[Try it] Reading the listing below, count the lines that contain the word "helix" and give that count alone.

[Data to use]

□ □ □ □ □

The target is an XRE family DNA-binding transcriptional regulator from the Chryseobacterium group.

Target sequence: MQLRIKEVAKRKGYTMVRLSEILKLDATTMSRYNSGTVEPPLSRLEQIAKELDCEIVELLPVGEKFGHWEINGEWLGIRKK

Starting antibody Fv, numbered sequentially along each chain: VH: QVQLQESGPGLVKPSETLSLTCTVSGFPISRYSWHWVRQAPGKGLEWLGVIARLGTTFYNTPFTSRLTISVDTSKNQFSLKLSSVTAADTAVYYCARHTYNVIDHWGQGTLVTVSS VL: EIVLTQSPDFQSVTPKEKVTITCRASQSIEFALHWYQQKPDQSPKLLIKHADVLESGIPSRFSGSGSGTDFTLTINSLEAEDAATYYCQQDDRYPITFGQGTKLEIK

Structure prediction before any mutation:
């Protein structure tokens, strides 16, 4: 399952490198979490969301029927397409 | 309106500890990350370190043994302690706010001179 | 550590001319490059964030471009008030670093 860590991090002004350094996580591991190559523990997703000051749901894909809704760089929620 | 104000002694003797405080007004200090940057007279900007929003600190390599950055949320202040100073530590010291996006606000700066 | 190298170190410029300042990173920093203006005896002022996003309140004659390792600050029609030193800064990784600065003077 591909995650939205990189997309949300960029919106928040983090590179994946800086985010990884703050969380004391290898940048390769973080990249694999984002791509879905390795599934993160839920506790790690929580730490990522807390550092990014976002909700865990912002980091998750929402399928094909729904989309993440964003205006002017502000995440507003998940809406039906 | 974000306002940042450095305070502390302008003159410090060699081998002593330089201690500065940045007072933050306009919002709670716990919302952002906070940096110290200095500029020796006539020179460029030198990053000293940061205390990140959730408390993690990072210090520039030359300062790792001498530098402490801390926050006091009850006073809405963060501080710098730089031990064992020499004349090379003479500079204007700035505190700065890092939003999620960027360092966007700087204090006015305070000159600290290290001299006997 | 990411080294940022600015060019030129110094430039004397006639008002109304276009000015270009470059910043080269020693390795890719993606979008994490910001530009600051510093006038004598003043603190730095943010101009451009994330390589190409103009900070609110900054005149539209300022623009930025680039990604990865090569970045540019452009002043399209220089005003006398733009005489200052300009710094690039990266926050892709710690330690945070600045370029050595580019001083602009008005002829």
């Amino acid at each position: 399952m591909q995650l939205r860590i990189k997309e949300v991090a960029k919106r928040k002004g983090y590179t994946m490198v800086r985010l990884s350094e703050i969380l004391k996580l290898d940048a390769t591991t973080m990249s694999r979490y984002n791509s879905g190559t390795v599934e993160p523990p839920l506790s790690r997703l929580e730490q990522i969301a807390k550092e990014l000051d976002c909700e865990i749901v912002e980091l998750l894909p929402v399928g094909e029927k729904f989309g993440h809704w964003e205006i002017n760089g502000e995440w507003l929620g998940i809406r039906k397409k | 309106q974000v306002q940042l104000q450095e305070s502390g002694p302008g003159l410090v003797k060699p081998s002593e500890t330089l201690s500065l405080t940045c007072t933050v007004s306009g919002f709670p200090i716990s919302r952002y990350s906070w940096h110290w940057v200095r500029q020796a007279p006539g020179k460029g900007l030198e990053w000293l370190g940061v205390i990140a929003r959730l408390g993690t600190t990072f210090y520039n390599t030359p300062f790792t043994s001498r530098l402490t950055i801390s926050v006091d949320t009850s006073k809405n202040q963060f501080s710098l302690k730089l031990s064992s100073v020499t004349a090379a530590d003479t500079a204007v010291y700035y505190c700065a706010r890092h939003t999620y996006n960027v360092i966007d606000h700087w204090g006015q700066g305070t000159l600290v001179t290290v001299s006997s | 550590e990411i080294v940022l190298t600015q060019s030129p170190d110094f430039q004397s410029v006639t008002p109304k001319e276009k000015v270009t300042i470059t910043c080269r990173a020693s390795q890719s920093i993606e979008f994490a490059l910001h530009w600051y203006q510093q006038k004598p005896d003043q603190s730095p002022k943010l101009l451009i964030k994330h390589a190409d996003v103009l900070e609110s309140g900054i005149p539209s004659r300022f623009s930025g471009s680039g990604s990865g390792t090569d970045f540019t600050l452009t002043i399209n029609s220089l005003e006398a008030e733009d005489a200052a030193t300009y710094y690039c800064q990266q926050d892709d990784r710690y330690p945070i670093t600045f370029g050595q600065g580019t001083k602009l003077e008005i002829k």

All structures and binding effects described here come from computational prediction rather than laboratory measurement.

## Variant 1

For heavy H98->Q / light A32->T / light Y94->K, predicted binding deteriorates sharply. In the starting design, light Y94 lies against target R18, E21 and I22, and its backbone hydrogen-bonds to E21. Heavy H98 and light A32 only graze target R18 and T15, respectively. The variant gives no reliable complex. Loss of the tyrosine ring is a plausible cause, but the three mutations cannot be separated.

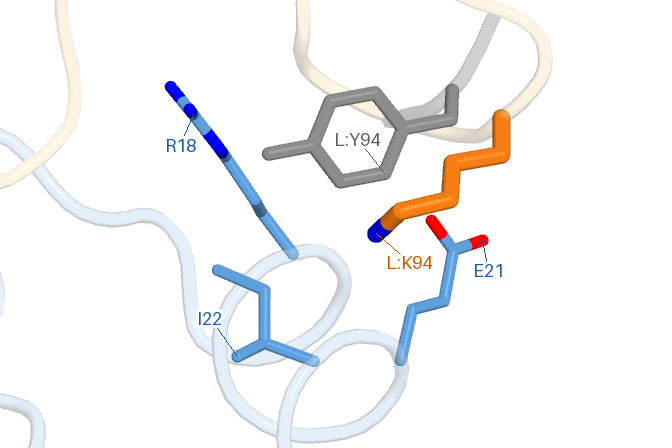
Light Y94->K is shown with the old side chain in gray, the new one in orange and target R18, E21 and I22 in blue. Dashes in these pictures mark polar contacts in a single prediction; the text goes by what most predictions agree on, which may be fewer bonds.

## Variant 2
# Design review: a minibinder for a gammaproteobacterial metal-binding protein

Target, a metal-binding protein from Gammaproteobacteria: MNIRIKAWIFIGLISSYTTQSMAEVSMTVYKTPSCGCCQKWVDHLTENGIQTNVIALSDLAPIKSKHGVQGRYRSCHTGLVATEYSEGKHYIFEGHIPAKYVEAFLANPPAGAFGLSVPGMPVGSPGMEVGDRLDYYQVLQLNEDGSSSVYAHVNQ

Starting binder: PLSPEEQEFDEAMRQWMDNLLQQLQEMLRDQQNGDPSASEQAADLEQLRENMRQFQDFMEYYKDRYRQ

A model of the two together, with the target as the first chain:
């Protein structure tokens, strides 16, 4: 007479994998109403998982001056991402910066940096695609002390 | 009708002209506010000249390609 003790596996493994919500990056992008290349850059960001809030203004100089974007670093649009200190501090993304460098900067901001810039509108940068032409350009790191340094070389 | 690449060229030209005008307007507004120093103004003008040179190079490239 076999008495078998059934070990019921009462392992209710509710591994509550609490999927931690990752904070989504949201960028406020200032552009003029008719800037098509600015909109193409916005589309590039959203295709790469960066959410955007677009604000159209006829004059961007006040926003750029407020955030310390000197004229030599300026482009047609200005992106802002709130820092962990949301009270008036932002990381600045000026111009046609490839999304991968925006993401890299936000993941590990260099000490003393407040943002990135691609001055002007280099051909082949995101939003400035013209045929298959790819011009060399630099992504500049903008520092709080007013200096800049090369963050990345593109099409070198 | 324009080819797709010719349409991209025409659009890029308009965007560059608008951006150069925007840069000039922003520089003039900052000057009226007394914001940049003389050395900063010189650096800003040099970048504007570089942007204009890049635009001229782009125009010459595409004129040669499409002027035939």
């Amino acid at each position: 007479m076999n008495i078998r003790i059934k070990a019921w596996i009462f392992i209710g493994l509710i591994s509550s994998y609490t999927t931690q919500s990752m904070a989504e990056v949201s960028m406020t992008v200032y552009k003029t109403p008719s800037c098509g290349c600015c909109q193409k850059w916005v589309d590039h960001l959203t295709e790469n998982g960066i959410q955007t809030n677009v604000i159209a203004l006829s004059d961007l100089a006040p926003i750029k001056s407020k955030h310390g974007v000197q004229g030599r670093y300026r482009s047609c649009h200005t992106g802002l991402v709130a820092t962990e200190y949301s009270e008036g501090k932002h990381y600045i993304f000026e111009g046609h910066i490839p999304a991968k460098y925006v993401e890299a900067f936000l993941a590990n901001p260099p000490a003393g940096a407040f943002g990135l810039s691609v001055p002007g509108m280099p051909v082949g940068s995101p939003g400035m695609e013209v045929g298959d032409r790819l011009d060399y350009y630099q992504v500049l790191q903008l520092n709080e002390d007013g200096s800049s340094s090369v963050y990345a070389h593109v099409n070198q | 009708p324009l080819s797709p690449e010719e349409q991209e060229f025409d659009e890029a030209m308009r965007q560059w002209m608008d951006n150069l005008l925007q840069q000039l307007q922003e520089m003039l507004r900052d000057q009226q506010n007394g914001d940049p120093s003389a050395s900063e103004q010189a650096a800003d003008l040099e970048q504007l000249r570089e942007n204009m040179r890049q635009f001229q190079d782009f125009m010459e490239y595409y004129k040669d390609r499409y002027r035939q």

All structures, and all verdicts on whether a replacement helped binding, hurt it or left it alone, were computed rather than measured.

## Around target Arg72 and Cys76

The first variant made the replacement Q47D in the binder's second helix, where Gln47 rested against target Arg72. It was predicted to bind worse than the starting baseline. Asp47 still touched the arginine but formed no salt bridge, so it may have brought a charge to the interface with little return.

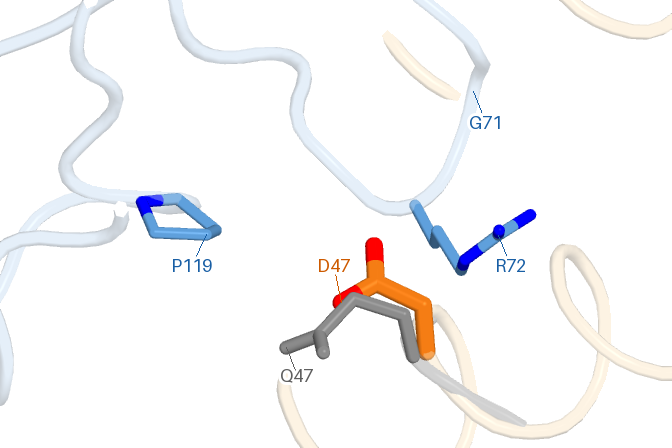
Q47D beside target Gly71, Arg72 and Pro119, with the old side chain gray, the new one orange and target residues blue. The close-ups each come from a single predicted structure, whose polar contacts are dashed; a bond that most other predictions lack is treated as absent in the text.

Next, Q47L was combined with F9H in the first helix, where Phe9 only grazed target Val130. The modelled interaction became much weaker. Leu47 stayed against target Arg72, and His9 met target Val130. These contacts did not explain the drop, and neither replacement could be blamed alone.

□ □ □ □ □

[Exercise answer] 2